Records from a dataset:
____

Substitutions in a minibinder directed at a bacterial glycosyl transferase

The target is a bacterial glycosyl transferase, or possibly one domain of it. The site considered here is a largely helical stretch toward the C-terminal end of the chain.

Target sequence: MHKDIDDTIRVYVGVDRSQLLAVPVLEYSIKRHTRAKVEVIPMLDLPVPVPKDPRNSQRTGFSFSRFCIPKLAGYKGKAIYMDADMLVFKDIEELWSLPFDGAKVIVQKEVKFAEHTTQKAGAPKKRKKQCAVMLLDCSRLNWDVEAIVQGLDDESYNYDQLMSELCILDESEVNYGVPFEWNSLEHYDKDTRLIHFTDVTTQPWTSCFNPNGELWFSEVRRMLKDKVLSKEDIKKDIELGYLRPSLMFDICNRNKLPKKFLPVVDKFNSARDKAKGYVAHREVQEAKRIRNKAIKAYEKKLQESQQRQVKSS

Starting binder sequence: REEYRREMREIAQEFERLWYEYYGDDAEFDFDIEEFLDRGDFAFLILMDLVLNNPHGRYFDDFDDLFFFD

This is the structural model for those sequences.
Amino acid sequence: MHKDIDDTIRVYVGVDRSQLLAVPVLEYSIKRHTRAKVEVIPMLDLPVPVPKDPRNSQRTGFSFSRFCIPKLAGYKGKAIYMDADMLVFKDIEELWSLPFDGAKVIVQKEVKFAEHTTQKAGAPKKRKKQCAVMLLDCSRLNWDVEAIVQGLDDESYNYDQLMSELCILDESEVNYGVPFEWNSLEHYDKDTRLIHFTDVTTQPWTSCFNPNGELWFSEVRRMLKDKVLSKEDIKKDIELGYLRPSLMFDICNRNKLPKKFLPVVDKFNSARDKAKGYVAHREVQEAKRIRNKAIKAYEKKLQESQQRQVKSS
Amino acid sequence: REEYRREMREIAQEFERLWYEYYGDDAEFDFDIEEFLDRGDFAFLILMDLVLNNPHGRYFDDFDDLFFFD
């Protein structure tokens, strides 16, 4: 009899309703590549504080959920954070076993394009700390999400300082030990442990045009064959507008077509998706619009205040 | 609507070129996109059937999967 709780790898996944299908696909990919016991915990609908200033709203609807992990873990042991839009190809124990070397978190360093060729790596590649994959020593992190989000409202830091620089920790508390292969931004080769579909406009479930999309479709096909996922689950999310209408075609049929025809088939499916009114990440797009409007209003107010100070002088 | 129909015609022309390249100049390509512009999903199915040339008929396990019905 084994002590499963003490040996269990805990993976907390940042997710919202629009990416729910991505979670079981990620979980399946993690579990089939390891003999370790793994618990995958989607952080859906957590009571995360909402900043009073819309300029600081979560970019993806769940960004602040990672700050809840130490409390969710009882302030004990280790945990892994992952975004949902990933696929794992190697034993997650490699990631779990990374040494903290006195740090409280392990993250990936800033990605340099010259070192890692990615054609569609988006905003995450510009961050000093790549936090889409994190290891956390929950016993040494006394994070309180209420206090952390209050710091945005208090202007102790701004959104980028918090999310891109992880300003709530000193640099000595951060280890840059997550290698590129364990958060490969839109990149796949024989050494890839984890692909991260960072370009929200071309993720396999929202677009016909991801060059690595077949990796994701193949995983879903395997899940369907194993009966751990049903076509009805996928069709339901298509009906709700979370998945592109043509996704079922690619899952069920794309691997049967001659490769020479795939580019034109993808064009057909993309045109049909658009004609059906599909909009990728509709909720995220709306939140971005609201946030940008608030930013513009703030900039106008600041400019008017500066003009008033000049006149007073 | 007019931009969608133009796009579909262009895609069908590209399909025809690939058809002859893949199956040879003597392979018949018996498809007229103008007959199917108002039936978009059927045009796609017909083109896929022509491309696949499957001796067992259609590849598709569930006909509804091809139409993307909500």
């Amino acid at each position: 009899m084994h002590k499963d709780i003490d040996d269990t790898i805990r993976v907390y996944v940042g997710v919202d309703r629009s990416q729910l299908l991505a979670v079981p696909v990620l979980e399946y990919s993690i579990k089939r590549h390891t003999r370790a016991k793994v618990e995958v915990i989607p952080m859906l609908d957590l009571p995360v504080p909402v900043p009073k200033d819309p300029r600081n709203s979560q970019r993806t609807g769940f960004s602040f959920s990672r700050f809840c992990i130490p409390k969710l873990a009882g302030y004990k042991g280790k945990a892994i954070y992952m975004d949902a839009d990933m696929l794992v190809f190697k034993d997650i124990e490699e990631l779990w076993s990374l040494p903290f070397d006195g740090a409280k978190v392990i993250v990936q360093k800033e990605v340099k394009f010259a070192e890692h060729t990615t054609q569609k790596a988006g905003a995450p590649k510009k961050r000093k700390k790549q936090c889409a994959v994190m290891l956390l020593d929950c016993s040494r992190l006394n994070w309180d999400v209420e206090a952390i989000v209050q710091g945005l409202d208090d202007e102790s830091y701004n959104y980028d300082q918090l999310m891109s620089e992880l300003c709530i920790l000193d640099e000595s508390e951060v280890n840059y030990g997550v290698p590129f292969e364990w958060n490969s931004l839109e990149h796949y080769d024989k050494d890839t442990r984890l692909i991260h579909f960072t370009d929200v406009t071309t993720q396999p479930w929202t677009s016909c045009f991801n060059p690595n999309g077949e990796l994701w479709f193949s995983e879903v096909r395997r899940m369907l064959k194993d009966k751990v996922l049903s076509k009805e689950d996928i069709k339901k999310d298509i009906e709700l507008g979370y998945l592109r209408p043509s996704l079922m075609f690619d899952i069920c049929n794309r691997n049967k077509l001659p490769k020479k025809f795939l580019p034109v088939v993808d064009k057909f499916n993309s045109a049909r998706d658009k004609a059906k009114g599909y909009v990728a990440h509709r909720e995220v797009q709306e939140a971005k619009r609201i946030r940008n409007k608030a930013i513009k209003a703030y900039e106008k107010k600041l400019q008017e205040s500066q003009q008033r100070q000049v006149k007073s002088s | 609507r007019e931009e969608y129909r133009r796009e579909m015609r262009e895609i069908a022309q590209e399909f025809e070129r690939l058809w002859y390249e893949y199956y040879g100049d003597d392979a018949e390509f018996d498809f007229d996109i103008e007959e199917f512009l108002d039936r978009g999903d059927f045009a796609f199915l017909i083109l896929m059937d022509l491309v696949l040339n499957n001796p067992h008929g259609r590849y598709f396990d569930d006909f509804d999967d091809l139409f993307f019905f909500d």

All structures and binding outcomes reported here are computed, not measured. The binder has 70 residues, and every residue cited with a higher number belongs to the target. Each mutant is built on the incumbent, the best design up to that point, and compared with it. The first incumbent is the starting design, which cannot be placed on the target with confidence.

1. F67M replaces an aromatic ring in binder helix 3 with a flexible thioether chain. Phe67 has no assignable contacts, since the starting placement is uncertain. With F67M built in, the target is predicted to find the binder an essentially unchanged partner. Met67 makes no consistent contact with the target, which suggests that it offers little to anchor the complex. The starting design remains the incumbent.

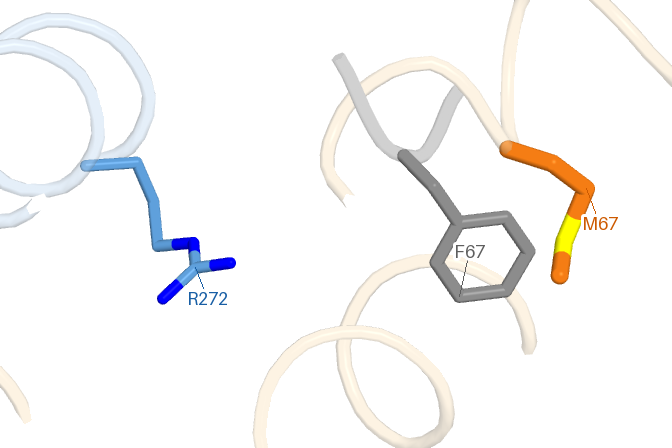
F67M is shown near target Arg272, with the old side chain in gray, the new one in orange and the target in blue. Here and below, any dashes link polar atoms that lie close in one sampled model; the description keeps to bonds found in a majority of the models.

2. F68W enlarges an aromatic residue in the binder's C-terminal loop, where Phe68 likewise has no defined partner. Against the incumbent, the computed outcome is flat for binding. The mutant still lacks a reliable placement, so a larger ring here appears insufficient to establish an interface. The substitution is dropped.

____

Please transcribe all of the entries exactly and omit any picture they hold.

Substitutions in a minibinder directed at a bacterial glycosyl transferase

The target is a bacterial glycosyl transferase, or possibly one domain of it. The site considered here is a largely helical stretch toward the C-terminal end of the chain.

Target sequence: MHKDIDDTIRVYVGVDRSQLLAVPVLEYSIKRHTRAKVEVIPMLDLPVPVPKDPRNSQRTGFSFSRFCIPKLAGYKGKAIYMDADMLVFKDIEELWSLPFDGAKVIVQKEVKFAEHTTQKAGAPKKRKKQCAVMLLDCSRLNWDVEAIVQGLDDESYNYDQLMSELCILDESEVNYGVPFEWNSLEHYDKDTRLIHFTDVTTQPWTSCFNPNGELWFSEVRRMLKDKVLSKEDIKKDIELGYLRPSLMFDICNRNKLPKKFLPVVDKFNSARDKAKGYVAHREVQEAKRIRNKAIKAYEKKLQESQQRQVKSS

Starting binder sequence: REEYRREMREIAQEFERLWYEYYGDDAEFDFDIEEFLDRGDFAFLILMDLVLNNPHGRYFDDFDDLFFFD

This is the structural model for those sequences.
Amino acid sequence: MHKDIDDTIRVYVGVDRSQLLAVPVLEYSIKRHTRAKVEVIPMLDLPVPVPKDPRNSQRTGFSFSRFCIPKLAGYKGKAIYMDADMLVFKDIEELWSLPFDGAKVIVQKEVKFAEHTTQKAGAPKKRKKQCAVMLLDCSRLNWDVEAIVQGLDDESYNYDQLMSELCILDESEVNYGVPFEWNSLEHYDKDTRLIHFTDVTTQPWTSCFNPNGELWFSEVRRMLKDKVLSKEDIKKDIELGYLRPSLMFDICNRNKLPKKFLPVVDKFNSARDKAKGYVAHREVQEAKRIRNKAIKAYEKKLQESQQRQVKSS
Amino acid sequence: REEYRREMREIAQEFERLWYEYYGDDAEFDFDIEEFLDRGDFAFLILMDLVLNNPHGRYFDDFDDLFFFD
């Protein structure tokens, strides 16, 4: 009899309703590549504080959920954070076993394009700390999400300082030990442990045009064959507008077509998706619009205040 | 609507070129996109059937999967 709780790898996944299908696909990919016991915990609908200033709203609807992990873990042991839009190809124990070397978190360093060729790596590649994959020593992190989000409202830091620089920790508390292969931004080769579909406009479930999309479709096909996922689950999310209408075609049929025809088939499916009114990440797009409007209003107010100070002088 | 129909015609022309390249100049390509512009999903199915040339008929396990019905 084994002590499963003490040996269990805990993976907390940042997710919202629009990416729910991505979670079981990620979980399946993690579990089939390891003999370790793994618990995958989607952080859906957590009571995360909402900043009073819309300029600081979560970019993806769940960004602040990672700050809840130490409390969710009882302030004990280790945990892994992952975004949902990933696929794992190697034993997650490699990631779990990374040494903290006195740090409280392990993250990936800033990605340099010259070192890692990615054609569609988006905003995450510009961050000093790549936090889409994190290891956390929950016993040494006394994070309180209420206090952390209050710091945005208090202007102790701004959104980028918090999310891109992880300003709530000193640099000595951060280890840059997550290698590129364990958060490969839109990149796949024989050494890839984890692909991260960072370009929200071309993720396999929202677009016909991801060059690595077949990796994701193949995983879903395997899940369907194993009966751990049903076509009805996928069709339901298509009906709700979370998945592109043509996704079922690619899952069920794309691997049967001659490769020479795939580019034109993808064009057909993309045109049909658009004609059906599909909009990728509709909720995220709306939140971005609201946030940008608030930013513009703030900039106008600041400019008017500066003009008033000049006149007073 | 007019931009969608133009796009579909262009895609069908590209399909025809690939058809002859893949199956040879003597392979018949018996498809007229103008007959199917108002039936978009059927045009796609017909083109896929022509491309696949499957001796067992259609590849598709569930006909509804091809139409993307909500």
């Amino acid at each position: 009899m084994h002590k499963d709780i003490d040996d269990t790898i805990r993976v907390y996944v940042g997710v919202d309703r629009s990416q729910l299908l991505a979670v079981p696909v990620l979980e399946y990919s993690i579990k089939r590549h390891t003999r370790a016991k793994v618990e995958v915990i989607p952080m859906l609908d957590l009571p995360v504080p909402v900043p009073k200033d819309p300029r600081n709203s979560q970019r993806t609807g769940f960004s602040f959920s990672r700050f809840c992990i130490p409390k969710l873990a009882g302030y004990k042991g280790k945990a892994i954070y992952m975004d949902a839009d990933m696929l794992v190809f190697k034993d997650i124990e490699e990631l779990w076993s990374l040494p903290f070397d006195g740090a409280k978190v392990i993250v990936q360093k800033e990605v340099k394009f010259a070192e890692h060729t990615t054609q569609k790596a988006g905003a995450p590649k510009k961050r000093k700390k790549q936090c889409a994959v994190m290891l956390l020593d929950c016993s040494r992190l006394n994070w309180d999400v209420e206090a952390i989000v209050q710091g945005l409202d208090d202007e102790s830091y701004n959104y980028d300082q918090l999310m891109s620089e992880l300003c709530i920790l000193d640099e000595s508390e951060v280890n840059y030990g997550v290698p590129f292969e364990w958060n490969s931004l839109e990149h796949y080769d024989k050494d890839t442990r984890l692909i991260h579909f960072t370009d929200v406009t071309t993720q396999p479930w929202t677009s016909c045009f991801n060059p690595n999309g077949e990796l994701w479709f193949s995983e879903v096909r395997r899940m369907l064959k194993d009966k751990v996922l049903s076509k009805e689950d996928i069709k339901k999310d298509i009906e709700l507008g979370y998945l592109r209408p043509s996704l079922m075609f690619d899952i069920c049929n794309r691997n049967k077509l001659p490769k020479k025809f795939l580019p034109v088939v993808d064009k057909f499916n993309s045109a049909r998706d658009k004609a059906k009114g599909y909009v990728a990440h509709r909720e995220v797009q709306e939140a971005k619009r609201i946030r940008n409007k608030a930013i513009k209003a703030y900039e106008k107010k600041l400019q008017e205040s500066q003009q008033r100070q000049v006149k007073s002088s | 609507r007019e931009e969608y129909r133009r796009e579909m015609r262009e895609i069908a022309q590209e399909f025809e070129r690939l058809w002859y390249e893949y199956y040879g100049d003597d392979a018949e390509f018996d498809f007229d996109i103008e007959e199917f512009l108002d039936r978009g999903d059927f045009a796609f199915l017909i083109l896929m059937d022509l491309v696949l040339n499957n001796p067992h008929g259609r590849y598709f396990d569930d006909f509804d999967d091809l139409f993307f019905f909500d």

All structures and binding outcomes reported here are computed, not measured. The binder has 70 residues, and every residue cited with a higher number belongs to the target. Each mutant is built on the incumbent, the best design up to that point, and compared with it. The first incumbent is the starting design, which cannot be placed on the target with confidence.

1. F67M replaces an aromatic ring in binder helix 3 with a flexible thioether chain. Phe67 has no assignable contacts, since the starting placement is uncertain. With F67M built in, the target is predicted to find the binder an essentially unchanged partner. Met67 makes no consistent contact with the target, which suggests that it offers little to anchor the complex. The starting design remains the incumbent.

F67M is shown near target Arg272, with the old side chain in gray, the new one in orange and the target in blue. Here and below, any dashes link polar atoms that lie close in one sampled model; the description keeps to bonds found in a majority of the models.

2. F68W enlarges an aromatic residue in the binder's C-terminal loop, where Phe68 likewise has no defined partner. Against the incumbent, the computed outcome is flat for binding. The mutant still lacks a reliable placement, so a larger ring here appears insufficient to establish an interface. The substitution is dropped.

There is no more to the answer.